Perhaps this can be excused by the fact that they too may misunderstand it. He takes them to be saying that they are living based on religious faith. But in fact they may be living not based on that religious faith but on the basis of something far deeper, namely something like a Zen kind of lack of concern for the question and a joy in their present moments which makes the worry about the meaning of life seem remote and unnecessary, so that the question does not come up for them. Tolstoy thinks they have asked about the meaning of life and have found the answer, but in fact they may have found something better than the answer in their lack of a need to ask.

Tolstoy's argument has some strength in supporting a general faith, but faith has to be a particular faith and there is no support for any particular faith in his argument.

Like color, having a faith requires specificity-you have to have faith in something, not just faith. Tolstoy does provide some reasons supporting faith as the answer to the question of the meaning of life, but then he endorses a particular kind of faith (how particular we don't need to worry about even) at the same time he acknowledges that the choice of a faith is not something that can be reasoned.
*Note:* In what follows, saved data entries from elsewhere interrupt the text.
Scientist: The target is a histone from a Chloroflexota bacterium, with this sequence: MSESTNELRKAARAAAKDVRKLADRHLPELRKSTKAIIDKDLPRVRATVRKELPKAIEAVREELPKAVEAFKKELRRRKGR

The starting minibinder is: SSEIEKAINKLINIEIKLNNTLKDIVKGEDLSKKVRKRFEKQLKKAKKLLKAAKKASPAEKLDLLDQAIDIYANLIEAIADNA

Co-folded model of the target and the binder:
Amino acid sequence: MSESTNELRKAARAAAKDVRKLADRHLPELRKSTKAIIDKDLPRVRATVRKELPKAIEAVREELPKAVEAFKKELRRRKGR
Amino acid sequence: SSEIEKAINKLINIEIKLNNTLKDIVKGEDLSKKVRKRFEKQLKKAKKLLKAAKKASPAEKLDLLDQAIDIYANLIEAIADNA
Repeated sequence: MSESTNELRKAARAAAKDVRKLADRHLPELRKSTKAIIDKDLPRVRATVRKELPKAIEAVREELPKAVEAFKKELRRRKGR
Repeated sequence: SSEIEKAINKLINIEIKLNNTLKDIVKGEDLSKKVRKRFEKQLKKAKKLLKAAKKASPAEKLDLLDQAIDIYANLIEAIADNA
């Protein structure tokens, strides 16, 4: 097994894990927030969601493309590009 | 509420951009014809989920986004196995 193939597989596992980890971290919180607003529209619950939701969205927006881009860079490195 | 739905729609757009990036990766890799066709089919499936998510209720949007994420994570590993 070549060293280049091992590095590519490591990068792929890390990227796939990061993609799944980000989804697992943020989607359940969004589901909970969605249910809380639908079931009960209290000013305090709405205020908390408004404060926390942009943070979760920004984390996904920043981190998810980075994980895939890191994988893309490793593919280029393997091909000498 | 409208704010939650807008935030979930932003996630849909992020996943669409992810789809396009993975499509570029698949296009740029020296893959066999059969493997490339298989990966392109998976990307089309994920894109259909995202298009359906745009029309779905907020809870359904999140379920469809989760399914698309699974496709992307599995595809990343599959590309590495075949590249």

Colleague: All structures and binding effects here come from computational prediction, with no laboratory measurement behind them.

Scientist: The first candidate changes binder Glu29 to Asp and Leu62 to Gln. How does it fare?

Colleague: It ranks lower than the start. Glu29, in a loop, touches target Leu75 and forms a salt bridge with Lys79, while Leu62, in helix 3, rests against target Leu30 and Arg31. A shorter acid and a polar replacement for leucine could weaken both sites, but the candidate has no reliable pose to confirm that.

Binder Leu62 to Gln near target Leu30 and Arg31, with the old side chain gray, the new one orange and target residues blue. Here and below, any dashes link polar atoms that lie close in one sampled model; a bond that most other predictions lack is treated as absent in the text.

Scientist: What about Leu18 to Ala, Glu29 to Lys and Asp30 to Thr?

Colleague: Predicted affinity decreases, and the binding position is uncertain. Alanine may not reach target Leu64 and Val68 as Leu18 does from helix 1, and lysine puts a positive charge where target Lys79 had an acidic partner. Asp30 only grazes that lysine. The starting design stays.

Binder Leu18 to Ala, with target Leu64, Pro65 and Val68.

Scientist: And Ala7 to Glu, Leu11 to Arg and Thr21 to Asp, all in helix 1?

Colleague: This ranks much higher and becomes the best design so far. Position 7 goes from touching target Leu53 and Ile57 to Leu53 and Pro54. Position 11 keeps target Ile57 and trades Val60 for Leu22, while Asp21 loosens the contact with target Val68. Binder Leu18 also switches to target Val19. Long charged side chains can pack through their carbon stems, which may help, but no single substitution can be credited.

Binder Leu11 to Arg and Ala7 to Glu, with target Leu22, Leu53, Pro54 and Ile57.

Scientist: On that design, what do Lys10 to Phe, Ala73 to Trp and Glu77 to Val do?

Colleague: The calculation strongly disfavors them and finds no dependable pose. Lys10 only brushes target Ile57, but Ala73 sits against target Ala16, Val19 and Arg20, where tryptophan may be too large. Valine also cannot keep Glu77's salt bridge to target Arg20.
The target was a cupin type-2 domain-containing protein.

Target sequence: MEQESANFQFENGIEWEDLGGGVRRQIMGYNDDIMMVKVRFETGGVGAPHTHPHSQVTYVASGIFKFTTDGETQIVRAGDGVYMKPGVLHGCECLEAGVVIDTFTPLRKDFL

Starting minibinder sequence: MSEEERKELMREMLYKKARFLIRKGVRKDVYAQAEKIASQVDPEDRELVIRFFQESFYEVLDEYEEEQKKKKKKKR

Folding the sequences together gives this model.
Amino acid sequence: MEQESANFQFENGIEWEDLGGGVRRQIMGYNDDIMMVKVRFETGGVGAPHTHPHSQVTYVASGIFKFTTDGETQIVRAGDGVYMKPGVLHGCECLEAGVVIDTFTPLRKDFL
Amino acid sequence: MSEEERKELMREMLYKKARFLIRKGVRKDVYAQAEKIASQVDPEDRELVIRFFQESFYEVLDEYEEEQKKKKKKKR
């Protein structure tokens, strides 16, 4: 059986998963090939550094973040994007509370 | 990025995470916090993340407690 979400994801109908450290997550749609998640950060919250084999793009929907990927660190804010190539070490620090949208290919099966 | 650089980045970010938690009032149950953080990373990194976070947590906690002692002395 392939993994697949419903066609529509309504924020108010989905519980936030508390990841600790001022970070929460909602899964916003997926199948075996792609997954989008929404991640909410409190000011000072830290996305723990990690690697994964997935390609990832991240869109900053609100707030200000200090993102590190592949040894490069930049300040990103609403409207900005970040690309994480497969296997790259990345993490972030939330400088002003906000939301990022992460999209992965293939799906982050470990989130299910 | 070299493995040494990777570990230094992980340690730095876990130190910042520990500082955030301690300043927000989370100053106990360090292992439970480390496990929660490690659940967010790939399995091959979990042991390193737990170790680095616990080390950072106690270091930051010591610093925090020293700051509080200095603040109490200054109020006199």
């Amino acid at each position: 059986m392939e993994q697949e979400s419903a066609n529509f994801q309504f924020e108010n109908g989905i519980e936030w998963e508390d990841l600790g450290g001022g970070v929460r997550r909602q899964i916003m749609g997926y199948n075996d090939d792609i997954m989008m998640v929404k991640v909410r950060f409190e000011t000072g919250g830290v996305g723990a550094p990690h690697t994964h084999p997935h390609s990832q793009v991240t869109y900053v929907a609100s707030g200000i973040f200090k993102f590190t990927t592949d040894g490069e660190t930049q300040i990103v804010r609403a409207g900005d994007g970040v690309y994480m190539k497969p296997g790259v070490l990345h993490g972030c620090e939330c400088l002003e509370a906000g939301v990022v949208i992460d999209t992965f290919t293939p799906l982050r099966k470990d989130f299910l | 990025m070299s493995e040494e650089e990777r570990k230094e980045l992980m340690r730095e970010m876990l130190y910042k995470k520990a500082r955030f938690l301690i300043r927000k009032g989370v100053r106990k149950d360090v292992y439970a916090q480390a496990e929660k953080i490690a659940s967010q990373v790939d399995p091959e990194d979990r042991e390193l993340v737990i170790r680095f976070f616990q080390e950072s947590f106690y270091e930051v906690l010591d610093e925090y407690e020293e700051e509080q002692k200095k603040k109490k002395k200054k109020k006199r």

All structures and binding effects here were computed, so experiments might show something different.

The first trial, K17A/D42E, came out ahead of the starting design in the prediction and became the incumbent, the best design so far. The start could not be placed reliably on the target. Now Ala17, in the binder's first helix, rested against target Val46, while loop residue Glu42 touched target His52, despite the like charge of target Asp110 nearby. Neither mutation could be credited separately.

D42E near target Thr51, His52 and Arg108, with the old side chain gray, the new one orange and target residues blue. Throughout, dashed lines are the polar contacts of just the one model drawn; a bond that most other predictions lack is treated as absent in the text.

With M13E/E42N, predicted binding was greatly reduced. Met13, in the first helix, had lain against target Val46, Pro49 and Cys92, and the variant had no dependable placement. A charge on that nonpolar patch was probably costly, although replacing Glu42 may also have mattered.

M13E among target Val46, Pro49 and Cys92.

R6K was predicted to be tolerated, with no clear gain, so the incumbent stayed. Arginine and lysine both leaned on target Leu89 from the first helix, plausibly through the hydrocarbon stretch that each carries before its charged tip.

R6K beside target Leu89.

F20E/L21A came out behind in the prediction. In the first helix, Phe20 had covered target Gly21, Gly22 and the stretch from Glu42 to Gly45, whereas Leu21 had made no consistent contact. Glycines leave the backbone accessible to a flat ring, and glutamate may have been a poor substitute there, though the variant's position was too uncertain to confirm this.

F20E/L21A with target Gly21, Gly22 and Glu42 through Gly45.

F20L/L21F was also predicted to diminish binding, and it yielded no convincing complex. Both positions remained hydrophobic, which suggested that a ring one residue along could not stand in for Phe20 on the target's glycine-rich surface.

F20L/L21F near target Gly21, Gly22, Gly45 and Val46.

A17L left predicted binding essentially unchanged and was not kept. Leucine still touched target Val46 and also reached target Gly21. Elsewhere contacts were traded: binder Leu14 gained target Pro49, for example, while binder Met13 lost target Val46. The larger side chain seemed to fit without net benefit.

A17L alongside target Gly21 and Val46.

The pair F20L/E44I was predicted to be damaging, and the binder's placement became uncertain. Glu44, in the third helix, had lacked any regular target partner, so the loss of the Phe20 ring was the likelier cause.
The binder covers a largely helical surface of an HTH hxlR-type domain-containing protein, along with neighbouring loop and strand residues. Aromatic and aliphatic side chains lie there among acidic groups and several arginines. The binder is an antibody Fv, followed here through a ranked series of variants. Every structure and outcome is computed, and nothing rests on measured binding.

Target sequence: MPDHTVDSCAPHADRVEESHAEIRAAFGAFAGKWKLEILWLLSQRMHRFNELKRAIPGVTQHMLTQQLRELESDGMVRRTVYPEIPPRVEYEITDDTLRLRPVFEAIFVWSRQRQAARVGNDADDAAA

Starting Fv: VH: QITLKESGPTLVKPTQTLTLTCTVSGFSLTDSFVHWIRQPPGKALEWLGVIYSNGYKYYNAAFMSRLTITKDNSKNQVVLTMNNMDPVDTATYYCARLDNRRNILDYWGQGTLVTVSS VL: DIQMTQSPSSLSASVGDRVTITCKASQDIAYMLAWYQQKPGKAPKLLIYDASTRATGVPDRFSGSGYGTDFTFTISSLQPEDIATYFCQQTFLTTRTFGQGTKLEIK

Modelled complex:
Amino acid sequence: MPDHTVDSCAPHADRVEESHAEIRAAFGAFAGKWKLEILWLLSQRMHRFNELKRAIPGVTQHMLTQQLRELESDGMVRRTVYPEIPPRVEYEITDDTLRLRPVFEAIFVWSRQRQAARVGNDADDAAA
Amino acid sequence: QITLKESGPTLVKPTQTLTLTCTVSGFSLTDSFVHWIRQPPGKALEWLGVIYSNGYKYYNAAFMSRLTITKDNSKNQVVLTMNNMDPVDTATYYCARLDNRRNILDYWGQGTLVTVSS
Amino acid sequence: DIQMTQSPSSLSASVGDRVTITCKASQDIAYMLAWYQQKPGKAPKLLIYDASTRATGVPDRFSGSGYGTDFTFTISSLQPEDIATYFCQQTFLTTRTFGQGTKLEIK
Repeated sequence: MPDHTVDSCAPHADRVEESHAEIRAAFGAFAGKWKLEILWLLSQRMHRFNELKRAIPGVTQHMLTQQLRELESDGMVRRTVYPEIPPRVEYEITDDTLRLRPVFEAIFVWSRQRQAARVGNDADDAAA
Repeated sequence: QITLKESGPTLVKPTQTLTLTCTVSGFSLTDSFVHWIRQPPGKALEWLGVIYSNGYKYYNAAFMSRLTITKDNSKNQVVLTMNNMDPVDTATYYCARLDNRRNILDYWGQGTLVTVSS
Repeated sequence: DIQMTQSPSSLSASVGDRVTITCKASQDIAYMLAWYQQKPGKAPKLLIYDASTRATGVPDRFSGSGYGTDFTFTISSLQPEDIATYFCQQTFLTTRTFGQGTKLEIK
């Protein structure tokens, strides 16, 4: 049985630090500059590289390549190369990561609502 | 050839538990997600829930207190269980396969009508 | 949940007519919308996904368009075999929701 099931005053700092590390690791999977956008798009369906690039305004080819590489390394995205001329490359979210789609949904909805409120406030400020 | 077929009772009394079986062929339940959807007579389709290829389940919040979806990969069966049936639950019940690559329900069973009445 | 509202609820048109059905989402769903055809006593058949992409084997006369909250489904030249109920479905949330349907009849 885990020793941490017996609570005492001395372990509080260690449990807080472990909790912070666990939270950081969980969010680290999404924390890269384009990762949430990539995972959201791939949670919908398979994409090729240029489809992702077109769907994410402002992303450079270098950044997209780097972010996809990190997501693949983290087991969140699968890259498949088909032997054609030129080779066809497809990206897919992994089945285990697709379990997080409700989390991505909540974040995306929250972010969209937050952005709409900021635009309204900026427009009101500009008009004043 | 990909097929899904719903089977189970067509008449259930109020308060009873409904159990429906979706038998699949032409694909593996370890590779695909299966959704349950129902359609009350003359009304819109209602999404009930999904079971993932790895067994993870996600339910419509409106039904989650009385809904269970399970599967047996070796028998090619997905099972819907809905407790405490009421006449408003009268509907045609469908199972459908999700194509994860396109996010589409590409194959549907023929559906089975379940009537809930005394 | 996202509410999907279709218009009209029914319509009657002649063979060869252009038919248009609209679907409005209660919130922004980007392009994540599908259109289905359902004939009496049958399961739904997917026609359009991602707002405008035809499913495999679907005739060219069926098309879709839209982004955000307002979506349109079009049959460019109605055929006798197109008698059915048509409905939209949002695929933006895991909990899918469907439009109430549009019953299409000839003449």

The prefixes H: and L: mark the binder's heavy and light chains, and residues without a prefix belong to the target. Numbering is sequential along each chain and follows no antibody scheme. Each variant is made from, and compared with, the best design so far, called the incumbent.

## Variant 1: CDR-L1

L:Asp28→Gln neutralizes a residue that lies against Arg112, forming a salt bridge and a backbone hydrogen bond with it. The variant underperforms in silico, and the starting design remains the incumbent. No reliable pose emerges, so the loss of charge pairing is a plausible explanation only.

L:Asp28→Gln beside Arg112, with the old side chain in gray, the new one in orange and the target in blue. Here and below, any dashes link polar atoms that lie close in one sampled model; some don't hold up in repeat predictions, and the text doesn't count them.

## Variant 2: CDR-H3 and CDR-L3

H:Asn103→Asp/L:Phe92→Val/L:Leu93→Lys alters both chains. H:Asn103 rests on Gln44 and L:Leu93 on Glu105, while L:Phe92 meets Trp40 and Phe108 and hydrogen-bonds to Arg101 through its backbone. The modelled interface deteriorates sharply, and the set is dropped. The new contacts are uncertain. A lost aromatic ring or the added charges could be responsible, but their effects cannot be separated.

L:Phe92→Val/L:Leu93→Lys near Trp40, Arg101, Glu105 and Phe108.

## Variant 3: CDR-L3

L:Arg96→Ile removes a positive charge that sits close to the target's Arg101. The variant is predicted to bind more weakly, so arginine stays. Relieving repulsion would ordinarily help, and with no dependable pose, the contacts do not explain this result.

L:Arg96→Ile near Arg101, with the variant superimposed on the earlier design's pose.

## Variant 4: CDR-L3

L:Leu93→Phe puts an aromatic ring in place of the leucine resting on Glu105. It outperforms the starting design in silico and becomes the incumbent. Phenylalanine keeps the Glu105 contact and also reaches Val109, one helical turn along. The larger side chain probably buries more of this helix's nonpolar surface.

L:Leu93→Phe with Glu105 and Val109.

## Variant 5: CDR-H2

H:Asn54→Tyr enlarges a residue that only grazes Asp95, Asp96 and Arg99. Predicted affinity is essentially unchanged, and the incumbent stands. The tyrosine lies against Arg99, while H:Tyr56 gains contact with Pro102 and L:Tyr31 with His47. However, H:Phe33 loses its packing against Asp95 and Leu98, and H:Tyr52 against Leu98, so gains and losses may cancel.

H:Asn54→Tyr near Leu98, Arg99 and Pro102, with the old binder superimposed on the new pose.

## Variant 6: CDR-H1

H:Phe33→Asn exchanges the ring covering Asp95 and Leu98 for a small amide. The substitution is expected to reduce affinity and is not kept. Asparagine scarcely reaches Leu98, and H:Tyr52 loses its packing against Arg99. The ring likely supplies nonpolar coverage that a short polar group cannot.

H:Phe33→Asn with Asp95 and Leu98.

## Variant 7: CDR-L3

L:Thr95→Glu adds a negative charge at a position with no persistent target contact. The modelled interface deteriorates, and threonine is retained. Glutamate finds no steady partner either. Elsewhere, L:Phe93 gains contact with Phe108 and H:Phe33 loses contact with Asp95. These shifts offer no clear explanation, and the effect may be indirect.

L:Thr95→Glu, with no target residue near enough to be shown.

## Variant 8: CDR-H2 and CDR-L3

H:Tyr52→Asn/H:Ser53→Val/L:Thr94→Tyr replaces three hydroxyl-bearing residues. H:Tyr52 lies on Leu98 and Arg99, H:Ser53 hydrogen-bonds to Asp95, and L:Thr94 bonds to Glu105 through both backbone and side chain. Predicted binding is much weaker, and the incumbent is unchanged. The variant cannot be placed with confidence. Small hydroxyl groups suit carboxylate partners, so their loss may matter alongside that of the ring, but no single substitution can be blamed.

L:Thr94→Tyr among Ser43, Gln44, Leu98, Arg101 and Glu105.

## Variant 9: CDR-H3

That faiths disagree, that if some of them are right then others of them have to be wrong because they contradict each other, shows a need for some kind of support for making any particular choice. In the absence of any such support, getting it right requires that we trust to luck, to having been born in the right place or having been raised by people who get it right, and this idea cannot be supported either-since the results of such trust also contradict each other. (For example, some religions ask us to take on faith that there is an afterlife and others ask us to take on faith that there is no afterlife, and some religions ask us to agree that the Jews are heathen and others that Muslims are heathen and others that Catholics or Hindus are heathen.)